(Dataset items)
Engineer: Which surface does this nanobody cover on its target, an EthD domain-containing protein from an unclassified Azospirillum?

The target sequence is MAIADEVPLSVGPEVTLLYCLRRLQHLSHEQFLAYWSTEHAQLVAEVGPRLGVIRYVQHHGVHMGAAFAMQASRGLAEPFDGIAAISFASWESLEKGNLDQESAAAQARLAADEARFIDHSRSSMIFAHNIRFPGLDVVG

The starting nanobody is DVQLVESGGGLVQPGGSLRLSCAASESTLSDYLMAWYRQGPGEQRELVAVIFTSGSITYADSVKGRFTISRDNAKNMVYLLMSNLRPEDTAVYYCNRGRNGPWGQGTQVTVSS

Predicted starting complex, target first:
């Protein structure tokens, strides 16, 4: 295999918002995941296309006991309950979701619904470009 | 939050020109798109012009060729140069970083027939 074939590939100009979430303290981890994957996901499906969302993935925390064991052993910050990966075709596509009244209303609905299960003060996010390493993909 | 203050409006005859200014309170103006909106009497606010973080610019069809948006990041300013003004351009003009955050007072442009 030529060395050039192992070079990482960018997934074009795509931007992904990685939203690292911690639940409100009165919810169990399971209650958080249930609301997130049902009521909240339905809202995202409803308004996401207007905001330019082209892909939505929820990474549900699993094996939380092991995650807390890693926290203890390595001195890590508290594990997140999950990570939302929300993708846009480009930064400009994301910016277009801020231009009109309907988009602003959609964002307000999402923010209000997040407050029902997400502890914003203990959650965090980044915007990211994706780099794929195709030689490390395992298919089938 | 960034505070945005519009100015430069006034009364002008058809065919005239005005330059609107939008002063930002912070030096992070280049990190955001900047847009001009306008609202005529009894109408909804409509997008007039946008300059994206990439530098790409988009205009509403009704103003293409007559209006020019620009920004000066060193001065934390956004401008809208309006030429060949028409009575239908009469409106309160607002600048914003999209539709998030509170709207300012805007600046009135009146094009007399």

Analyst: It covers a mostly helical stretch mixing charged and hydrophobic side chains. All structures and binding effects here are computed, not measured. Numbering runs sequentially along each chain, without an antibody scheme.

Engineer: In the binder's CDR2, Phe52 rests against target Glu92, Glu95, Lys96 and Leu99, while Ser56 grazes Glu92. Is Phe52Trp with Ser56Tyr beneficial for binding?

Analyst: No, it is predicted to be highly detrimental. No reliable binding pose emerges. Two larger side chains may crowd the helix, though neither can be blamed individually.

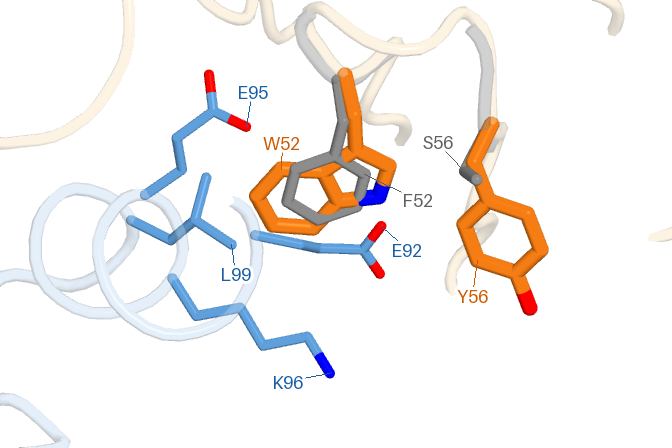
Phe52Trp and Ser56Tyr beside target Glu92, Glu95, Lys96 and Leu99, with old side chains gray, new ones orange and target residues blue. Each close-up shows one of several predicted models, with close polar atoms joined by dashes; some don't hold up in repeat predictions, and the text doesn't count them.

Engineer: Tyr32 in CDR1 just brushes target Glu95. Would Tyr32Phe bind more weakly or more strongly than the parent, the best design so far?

TASK GOAL :: Among the lines above, list those that contain the word "starting".

ANSWER SPACE ::
The starting nanobody is DVQLVESGGGLVQPGGSLRLSCAASESTLSDYLMAWYRQGPGEQRELVAVIFTSGSITYADSVKGRFTISRDNAKNMVYLLMSNLRPEDTAVYYCNRGRNGPWGQGTQVTVSS
Predicted starting complex, target first:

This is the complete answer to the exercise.